Blu-ray ドライブとは

Blu-ray ドライブは、DVD よりも大容量のデータを扱える光学ドライブで、 映画の再生、データバックアップ、アーカイブ用途などに利用されてきました。 青紫色レーザー(波長 405nm)を使用することで高密度記録を実現し、 DVD(4.7GB)を大きく上回る容量を持ちます。

Blu-ray には読み込み専用の BD-ROM、一度だけ書き込める BD-R、 書き換え可能な BD-RE、さらに大容量の BDXL など 多くの規格が存在します。

内蔵ドライブは SATA 接続が主流で、外付けは USB 3.0/3.1 が一般的です。

Blu-ray の規格と容量

規格容量特徴
BD-ROM 25GB(1層)
50GB(2層)
映画やゲーム(PS3/PS4/PS5)で使用される読み込み専用ディスク。
BD-R 25GB / 50GB 一度だけ書き込み可能。バックアップ用途に最適。
BD-R LTH 25GB 有機色素を使った低価格 BD-R。古いドライブでは非対応の場合がある。
BD-RE 25GB / 50GB 書き換え可能。録画用途やデータの一時保存に便利。
BDXL(BD-R XL / BD-RE XL) 100GB(3層)
128GB(4層)
大容量アーカイブ向け。対応ドライブが必要。
UHD Blu-ray 66GB / 100GB 4K HDR 映画向け規格。PC で再生するには専用ドライブと対応ソフトが必要。

Blu-ray の書き込み速度と記録方式

Blu-ray の 1 倍速は 36Mbps(約 4.5MB/sec)。 現在の一般的な書き込み速度は 6 倍速〜16 倍速です。

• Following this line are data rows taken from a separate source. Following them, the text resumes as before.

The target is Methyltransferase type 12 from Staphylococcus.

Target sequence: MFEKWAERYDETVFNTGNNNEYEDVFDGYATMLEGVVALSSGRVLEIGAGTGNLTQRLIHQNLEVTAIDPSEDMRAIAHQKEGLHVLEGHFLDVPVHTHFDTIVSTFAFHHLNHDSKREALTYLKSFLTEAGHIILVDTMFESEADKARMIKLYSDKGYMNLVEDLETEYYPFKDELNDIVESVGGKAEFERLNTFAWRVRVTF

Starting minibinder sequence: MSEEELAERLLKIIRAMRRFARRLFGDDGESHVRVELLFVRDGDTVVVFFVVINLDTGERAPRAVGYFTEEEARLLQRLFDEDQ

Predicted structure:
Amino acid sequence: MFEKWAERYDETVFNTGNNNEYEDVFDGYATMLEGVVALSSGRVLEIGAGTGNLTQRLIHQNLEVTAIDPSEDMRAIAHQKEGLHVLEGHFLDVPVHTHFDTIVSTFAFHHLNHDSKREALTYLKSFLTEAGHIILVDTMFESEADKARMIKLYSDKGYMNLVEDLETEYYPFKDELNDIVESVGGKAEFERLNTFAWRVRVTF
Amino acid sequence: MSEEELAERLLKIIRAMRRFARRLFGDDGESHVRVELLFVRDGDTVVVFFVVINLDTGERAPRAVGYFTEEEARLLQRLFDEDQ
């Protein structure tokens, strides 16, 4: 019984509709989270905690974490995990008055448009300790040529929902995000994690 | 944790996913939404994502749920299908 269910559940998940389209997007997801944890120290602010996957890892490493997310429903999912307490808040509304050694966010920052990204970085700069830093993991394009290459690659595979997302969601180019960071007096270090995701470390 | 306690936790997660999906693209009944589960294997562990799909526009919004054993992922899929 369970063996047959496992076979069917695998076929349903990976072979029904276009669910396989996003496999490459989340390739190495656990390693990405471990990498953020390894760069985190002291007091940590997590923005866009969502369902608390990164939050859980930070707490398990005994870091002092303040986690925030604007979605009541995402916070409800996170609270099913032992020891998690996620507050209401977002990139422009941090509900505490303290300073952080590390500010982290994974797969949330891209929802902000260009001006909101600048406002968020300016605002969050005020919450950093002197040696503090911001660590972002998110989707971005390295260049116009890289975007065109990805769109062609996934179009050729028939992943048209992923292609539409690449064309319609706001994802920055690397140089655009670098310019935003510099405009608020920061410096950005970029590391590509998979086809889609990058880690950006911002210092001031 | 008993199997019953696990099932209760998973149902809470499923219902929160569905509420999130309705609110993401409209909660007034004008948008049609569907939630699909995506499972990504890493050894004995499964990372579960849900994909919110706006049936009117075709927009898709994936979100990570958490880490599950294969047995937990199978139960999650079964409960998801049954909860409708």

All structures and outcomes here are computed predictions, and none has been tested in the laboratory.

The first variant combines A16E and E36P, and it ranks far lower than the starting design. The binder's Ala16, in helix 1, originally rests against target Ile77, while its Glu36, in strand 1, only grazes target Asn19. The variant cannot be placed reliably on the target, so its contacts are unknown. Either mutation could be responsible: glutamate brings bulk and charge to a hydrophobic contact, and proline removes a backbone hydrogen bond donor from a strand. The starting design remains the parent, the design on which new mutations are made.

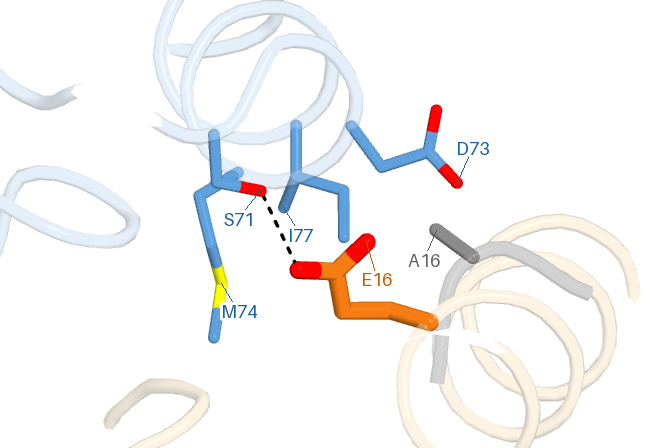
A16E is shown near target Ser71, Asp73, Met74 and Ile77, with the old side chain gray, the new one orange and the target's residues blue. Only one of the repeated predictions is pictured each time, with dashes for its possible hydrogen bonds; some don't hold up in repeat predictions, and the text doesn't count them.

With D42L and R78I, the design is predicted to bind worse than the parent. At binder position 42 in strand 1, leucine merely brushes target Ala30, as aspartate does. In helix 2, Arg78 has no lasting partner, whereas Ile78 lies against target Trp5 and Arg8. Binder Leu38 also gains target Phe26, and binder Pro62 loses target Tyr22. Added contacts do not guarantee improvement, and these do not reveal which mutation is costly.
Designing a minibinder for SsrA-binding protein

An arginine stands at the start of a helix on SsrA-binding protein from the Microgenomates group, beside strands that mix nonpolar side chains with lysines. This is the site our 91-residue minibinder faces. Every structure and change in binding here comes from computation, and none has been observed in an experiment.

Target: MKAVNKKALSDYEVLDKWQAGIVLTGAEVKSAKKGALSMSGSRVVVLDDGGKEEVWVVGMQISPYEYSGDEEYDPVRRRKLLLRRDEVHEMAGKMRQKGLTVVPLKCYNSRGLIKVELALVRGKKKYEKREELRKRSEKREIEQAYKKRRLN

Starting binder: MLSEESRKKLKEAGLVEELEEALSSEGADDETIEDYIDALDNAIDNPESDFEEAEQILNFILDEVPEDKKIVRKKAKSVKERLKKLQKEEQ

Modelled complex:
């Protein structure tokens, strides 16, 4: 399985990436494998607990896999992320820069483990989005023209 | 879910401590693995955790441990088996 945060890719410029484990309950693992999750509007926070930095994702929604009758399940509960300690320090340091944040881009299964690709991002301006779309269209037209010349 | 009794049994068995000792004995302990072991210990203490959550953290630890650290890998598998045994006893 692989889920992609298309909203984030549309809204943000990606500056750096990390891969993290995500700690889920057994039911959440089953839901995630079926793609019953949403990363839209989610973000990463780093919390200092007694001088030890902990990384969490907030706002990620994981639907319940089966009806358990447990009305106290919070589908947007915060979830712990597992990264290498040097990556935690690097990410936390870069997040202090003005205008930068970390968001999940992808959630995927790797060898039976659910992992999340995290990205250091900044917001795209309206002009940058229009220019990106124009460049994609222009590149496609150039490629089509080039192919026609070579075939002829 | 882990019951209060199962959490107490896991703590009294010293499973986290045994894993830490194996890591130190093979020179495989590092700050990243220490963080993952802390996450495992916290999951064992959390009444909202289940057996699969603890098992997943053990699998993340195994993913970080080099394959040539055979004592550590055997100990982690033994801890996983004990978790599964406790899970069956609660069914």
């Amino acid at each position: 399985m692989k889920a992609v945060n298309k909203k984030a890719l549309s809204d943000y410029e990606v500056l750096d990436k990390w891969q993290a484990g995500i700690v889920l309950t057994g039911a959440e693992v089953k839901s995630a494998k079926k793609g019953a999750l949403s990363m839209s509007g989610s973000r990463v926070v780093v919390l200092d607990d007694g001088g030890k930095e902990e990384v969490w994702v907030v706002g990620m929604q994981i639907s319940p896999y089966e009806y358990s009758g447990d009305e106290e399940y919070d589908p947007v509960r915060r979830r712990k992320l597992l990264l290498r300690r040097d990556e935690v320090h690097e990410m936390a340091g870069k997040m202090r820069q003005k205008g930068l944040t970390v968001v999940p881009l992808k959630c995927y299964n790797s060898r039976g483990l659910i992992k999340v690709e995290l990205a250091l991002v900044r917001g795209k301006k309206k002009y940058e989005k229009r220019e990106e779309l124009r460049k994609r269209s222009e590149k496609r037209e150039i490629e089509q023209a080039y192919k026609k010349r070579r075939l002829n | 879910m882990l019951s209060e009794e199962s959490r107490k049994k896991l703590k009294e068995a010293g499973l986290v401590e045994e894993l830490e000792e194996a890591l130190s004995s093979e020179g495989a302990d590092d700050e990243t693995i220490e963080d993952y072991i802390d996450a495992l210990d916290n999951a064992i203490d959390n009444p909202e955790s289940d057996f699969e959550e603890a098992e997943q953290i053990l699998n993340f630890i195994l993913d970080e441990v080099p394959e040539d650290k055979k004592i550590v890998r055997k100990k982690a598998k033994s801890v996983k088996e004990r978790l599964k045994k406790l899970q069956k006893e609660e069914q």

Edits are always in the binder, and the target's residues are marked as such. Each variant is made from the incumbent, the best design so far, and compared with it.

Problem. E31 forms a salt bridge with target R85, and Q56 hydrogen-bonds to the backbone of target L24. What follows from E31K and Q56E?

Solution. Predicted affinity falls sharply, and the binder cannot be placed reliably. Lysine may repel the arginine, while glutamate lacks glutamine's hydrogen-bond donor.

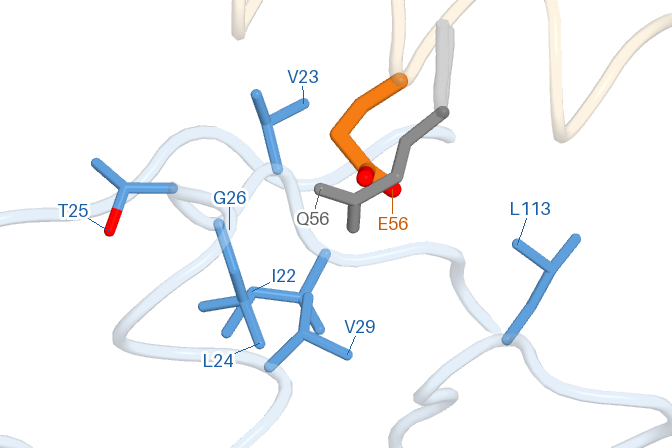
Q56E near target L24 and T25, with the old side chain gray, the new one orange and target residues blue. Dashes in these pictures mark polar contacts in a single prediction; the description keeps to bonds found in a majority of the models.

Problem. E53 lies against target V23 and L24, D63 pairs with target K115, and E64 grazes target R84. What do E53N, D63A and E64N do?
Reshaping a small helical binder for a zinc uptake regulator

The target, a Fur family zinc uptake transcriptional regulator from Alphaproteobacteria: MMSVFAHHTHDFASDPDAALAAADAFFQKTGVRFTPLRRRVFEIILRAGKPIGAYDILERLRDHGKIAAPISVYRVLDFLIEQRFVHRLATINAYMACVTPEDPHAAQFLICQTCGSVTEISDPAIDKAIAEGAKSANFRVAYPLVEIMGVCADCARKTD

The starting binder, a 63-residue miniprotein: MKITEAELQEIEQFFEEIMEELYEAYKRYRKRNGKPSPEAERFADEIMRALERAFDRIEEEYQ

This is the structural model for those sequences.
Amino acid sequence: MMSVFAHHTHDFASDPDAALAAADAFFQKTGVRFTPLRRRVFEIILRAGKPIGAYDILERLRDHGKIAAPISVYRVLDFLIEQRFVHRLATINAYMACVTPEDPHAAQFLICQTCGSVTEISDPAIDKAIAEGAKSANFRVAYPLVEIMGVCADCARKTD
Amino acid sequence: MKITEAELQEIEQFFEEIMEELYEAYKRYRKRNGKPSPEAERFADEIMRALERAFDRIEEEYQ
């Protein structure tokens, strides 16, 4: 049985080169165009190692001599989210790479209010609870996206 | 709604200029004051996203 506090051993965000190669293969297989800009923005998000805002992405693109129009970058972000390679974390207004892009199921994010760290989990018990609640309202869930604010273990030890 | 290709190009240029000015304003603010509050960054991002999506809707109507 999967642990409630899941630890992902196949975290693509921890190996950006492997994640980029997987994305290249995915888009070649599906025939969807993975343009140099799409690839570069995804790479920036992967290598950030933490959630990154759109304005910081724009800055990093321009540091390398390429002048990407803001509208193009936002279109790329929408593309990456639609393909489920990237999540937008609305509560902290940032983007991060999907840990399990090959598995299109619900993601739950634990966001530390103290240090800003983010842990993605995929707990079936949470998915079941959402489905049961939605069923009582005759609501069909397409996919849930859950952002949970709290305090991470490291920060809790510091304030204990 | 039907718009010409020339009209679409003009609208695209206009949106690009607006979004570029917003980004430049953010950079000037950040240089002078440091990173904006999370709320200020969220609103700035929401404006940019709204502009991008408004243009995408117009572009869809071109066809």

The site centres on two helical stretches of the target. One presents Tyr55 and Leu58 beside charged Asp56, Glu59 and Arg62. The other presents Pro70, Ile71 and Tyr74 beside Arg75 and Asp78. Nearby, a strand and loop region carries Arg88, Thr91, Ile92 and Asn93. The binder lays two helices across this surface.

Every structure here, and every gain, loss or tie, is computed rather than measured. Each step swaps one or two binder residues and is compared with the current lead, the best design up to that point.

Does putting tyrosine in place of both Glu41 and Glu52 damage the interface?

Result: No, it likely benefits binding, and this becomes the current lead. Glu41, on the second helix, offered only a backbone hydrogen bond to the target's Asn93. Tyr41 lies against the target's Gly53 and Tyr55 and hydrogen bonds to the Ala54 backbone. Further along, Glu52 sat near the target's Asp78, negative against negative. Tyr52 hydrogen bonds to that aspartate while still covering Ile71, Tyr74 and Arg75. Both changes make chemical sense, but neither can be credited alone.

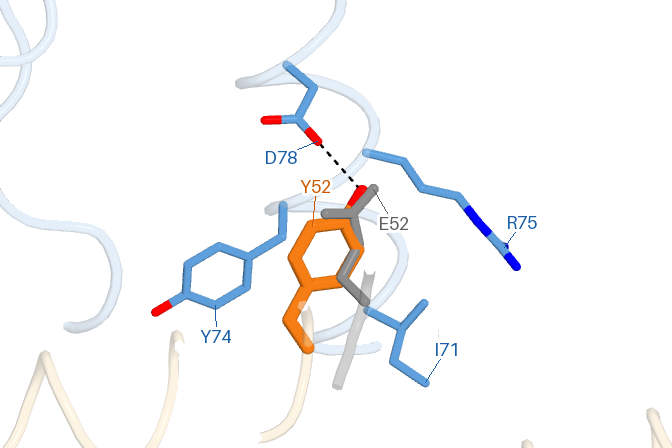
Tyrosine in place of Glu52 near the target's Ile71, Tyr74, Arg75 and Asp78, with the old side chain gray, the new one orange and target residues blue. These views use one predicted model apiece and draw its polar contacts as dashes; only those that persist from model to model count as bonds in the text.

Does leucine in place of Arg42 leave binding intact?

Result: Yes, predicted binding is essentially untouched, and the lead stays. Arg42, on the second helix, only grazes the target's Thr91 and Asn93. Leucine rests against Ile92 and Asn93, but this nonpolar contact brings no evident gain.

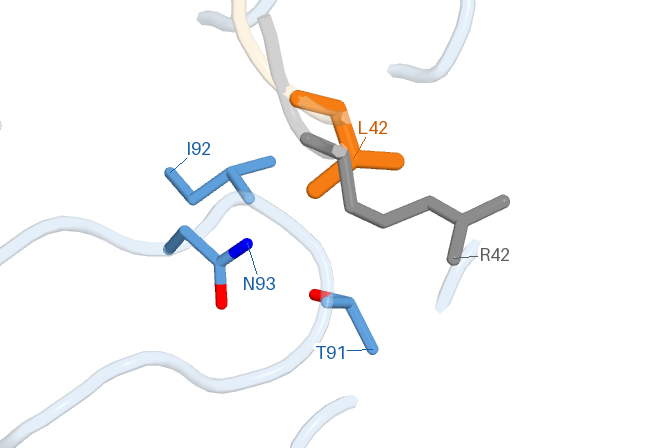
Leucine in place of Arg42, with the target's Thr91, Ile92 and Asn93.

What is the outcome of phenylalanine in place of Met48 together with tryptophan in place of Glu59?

DVD と同様に CLV / CAV / Zone CLV などの方式が使われますが、 Blu-ray はデータ密度が高いため、書き込み品質の影響がより大きく、 メディアとドライブの相性が重要になります。

書き込み品質とメディアの選び方

無機 vs 有機(LTH)の違い

無機系 BD-R(推奨)

金属系記録膜。光や熱に強く、10年以上の長期保存を考えるならこちらが安心です。

有機系(LTH)

安価ですが耐久性は無機系に劣ります。古いレコーダーでは再生できない場合もあります。

書き込みエラー防止機能(Blu-ray 時代)

Blu-ray でも DVD と同様にバッファアンダーランを防ぐための エラー防止機能が搭載されています。

  • BURN-Proof(SANYO)
  • Just Link(RICOH)
  • Seamless Link(Philips)
  • Power-Burn(SONY)

Blu-ray はデータ密度が高いため、書き込み品質の管理がより重要です。

メーカー独自の機能(Blu-ray 時代)

Blu-ray ドライブでも、各メーカーは書き込み品質を向上させるための 独自技術を搭載していました。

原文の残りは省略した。